You can buy a dual unit like the one shown below, switches with yellow handle to change "on the run". I have seen some folks add a second filter with home made plumbing, tubing or hoses, and valves to do the same thing.
The picture below is on my single engine Monk 36 there is a vacuum gauge between the filters it reads from the filter in service.
 

Attachments

  • Racors mounted on side of fuel Enclosure.jpg
    Racors mounted on side of fuel Enclosure.jpg
    98.8 KB · Views: 55
I have not been able to locate someone to polish my fuel in Trenton, Ontario.
Perhaps I could get 2 empty 5'ers with lids, a 12 volt pump, soft copper, and rubber hose. It is a straight shot from the fill to the bottom of the tank. I could suck crap and water from the bottom of the tanks. I would think, filling up a 5 gal. bucket would remove a lot to my problem??:facepalm::facepalm:
 
CaptFun, even a manual pump connected to a plastic tube ziptied to a wooden dowel will get you to the bottom of the tank. Pump and see what comes up. Pump until what comes up is clean diesel. I`ve done it.
For prevention, you need to work out how the foreign matter got there. One bad fill,defective tank filler seals, whatever.
I`m assuming you have no inspection ports on the side of your tanks, and no drains at the bottom.
 
I have inspection plates, about 8"x12" on each tank. Not sure about the bottom drain. I have not cut the filters open yet. It looked black from what I could see.
 
Bottom drains are good if they have valves, though mechanics seem to be able to drain from plug types without getting diesel everywhere.

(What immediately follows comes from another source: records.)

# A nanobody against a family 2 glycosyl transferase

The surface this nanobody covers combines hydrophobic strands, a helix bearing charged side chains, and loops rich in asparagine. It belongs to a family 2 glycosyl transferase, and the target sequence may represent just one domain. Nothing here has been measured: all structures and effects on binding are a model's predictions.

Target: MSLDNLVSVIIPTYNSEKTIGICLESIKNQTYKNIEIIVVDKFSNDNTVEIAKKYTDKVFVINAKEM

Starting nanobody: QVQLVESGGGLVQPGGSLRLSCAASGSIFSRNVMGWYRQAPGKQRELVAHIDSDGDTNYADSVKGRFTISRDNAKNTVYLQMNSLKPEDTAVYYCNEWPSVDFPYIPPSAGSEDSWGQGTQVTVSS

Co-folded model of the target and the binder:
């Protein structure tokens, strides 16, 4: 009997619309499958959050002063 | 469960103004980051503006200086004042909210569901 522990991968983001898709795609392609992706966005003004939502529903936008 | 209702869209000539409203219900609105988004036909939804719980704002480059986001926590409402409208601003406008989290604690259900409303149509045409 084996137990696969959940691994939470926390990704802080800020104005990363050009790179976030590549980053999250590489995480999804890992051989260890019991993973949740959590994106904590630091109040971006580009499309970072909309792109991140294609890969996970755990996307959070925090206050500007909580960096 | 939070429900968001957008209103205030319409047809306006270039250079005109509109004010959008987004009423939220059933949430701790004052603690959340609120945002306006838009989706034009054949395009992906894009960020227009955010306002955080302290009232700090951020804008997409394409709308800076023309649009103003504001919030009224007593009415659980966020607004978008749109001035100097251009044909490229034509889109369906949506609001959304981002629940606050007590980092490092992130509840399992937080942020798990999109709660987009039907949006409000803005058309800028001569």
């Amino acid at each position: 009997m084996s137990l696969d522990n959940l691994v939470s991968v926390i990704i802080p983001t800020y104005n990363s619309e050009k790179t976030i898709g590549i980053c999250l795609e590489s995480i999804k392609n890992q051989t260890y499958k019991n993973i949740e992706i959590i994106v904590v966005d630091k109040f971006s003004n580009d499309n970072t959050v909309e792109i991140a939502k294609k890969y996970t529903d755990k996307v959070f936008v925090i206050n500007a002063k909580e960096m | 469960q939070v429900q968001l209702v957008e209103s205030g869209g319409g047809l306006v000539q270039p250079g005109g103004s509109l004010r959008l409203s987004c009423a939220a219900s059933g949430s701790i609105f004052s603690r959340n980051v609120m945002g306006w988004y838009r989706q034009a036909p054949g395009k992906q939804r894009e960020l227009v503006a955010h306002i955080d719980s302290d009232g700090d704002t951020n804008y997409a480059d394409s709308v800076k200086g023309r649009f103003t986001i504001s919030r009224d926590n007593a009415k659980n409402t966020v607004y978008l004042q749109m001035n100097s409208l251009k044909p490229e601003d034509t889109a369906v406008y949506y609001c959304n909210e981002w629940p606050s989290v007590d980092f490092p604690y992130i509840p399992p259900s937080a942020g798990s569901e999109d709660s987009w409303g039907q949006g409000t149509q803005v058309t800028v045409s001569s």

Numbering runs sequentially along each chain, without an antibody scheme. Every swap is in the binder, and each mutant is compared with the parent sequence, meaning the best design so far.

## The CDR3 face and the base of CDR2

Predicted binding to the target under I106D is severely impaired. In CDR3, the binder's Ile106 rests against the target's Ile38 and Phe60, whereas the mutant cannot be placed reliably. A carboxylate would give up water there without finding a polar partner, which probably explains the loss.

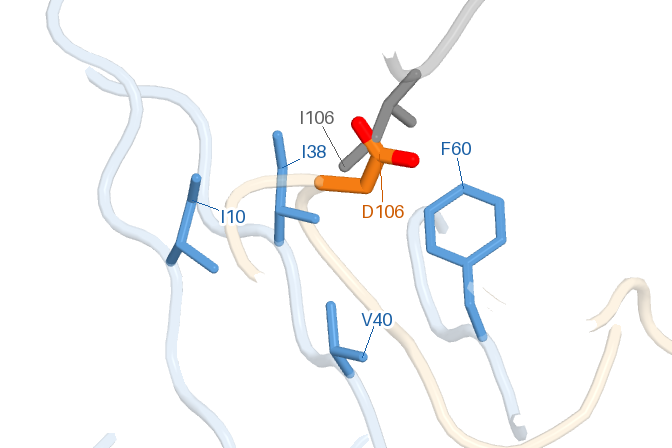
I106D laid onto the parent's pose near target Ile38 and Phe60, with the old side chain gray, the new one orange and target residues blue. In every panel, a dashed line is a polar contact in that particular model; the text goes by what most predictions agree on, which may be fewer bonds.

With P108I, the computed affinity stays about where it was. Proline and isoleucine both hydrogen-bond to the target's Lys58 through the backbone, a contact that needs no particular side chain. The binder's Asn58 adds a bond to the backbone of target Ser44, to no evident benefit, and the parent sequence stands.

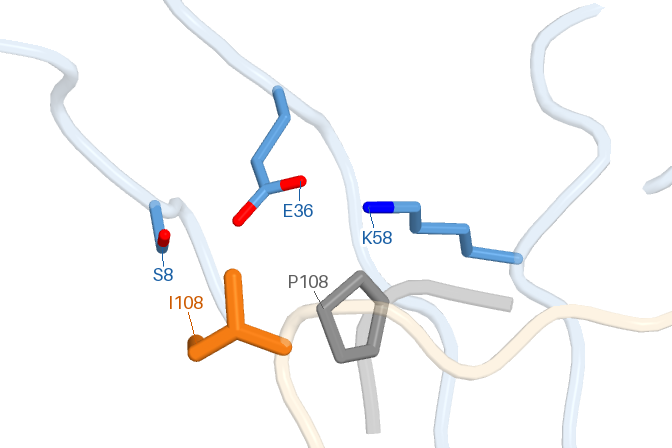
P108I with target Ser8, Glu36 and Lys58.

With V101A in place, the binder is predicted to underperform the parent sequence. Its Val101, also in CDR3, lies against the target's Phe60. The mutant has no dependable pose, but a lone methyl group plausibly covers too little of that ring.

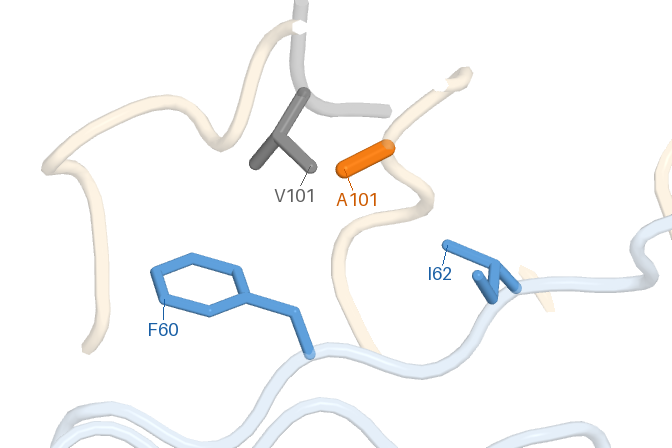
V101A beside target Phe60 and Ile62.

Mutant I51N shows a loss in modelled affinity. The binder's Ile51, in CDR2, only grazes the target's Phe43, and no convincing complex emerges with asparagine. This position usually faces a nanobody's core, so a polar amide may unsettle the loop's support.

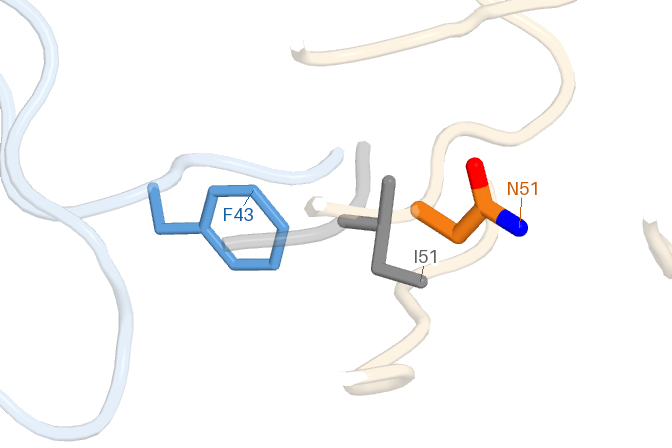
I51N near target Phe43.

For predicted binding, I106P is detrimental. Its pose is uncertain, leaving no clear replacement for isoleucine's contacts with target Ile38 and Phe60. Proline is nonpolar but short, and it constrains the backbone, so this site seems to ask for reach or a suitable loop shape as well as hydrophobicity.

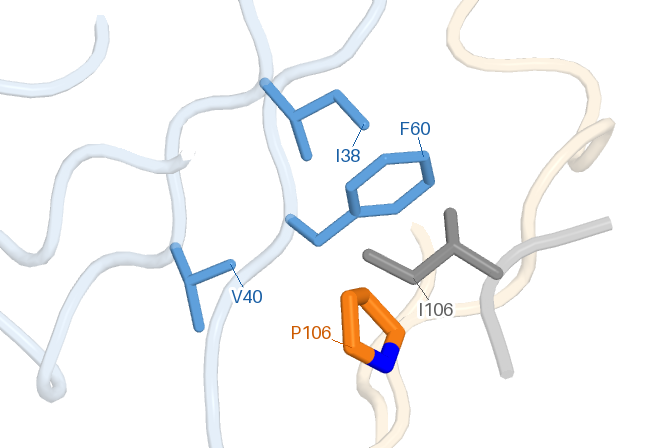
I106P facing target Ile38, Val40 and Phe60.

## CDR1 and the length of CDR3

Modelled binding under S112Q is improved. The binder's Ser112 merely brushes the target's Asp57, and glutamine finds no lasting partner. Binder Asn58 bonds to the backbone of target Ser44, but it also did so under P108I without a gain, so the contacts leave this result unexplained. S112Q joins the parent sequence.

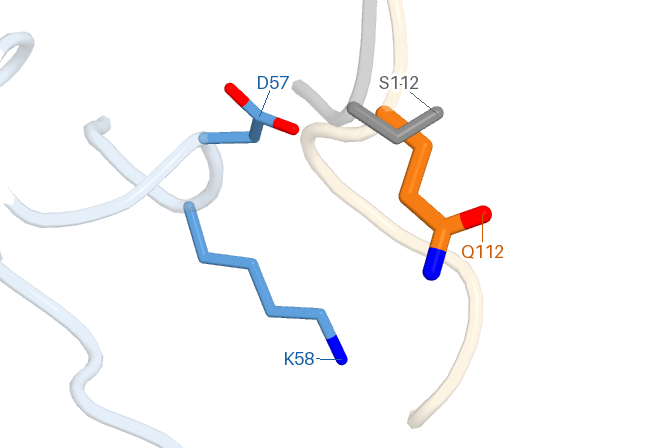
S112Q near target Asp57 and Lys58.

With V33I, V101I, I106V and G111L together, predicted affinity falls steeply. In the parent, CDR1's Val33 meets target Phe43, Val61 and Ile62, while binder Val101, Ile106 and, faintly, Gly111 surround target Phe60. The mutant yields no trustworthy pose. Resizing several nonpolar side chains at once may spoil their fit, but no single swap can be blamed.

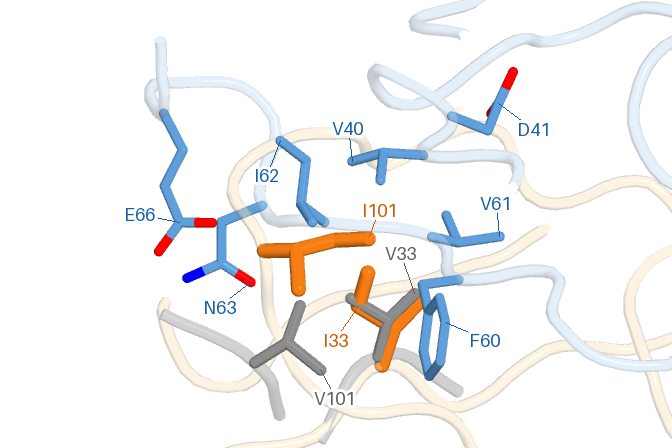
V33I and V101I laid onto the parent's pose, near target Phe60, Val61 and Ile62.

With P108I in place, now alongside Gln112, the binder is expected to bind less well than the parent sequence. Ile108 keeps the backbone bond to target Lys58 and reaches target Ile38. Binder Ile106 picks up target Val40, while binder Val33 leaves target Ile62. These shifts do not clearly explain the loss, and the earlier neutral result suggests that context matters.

To open the plates you need fuel below the plates, do you have 2 tanks to facilitate that,or can you use extra tankage?
Why not find out what is lurking down there using my simple method. One step at a time. If you get back to clean fuel the filters may sort the problem over time without too many filter changes. You might want to add some biocide/fuel conditioner/snake oil, plenty of old discussions about that to search on TF.